Given records:
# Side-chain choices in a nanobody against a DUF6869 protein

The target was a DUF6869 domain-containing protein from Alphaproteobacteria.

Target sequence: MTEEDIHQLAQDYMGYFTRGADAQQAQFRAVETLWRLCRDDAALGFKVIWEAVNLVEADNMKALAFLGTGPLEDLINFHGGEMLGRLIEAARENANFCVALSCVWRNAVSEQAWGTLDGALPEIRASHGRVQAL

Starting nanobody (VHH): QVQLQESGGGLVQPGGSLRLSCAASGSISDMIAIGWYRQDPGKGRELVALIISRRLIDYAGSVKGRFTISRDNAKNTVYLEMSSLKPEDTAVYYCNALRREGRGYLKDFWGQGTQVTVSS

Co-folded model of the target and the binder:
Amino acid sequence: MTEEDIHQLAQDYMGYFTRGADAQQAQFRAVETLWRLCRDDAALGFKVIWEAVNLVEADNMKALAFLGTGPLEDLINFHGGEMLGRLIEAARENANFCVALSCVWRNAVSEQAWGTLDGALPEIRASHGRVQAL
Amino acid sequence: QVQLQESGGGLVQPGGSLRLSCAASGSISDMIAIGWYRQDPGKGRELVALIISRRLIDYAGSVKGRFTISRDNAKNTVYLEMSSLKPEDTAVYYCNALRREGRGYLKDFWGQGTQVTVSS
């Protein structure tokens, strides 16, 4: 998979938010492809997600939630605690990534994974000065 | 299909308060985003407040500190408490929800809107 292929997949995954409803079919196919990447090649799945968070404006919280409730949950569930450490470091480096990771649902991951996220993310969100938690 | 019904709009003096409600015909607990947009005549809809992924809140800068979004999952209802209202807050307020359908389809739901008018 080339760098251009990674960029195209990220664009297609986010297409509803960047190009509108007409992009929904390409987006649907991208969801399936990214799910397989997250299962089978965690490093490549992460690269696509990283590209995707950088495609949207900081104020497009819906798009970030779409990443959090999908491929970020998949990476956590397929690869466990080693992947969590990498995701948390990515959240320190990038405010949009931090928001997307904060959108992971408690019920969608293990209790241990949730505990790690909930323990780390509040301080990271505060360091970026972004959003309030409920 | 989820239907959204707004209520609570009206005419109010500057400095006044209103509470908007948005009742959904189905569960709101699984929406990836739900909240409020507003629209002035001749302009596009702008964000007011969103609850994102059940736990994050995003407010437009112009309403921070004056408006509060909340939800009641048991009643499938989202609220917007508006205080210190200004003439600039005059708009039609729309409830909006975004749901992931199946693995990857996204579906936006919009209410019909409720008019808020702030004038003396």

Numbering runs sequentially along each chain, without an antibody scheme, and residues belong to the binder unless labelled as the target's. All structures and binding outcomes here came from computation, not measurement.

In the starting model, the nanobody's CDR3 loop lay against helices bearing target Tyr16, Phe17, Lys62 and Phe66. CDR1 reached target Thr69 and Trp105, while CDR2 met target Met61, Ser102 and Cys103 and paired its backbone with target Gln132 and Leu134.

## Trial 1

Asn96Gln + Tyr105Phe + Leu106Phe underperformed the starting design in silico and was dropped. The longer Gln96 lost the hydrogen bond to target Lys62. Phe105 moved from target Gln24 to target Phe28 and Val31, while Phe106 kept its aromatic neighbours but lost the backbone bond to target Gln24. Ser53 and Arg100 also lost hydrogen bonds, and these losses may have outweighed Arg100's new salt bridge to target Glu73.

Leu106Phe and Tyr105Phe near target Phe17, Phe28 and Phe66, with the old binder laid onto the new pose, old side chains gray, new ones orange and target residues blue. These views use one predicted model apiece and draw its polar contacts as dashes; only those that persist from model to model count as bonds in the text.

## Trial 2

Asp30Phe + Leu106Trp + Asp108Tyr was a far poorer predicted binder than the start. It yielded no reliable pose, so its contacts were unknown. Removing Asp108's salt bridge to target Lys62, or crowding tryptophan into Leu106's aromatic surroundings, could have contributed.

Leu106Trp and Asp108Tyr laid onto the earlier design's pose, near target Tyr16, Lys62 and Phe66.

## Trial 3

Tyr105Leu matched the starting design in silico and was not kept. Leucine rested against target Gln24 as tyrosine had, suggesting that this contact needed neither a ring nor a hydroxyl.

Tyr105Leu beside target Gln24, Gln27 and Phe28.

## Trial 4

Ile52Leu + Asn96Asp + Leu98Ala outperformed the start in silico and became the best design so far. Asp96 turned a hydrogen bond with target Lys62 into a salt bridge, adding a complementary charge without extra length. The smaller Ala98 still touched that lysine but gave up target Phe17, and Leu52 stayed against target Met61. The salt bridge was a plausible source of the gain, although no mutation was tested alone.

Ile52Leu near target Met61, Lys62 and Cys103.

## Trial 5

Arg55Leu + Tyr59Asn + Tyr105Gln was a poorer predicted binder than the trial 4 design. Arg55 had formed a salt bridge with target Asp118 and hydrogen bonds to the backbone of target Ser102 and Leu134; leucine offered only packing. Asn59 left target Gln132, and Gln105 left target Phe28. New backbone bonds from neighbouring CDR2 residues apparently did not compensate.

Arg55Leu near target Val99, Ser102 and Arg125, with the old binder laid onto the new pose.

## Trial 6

Assignment: Could you state how many lines of the data include the word "sequence"? Only the number is needed.

Exercise result: 3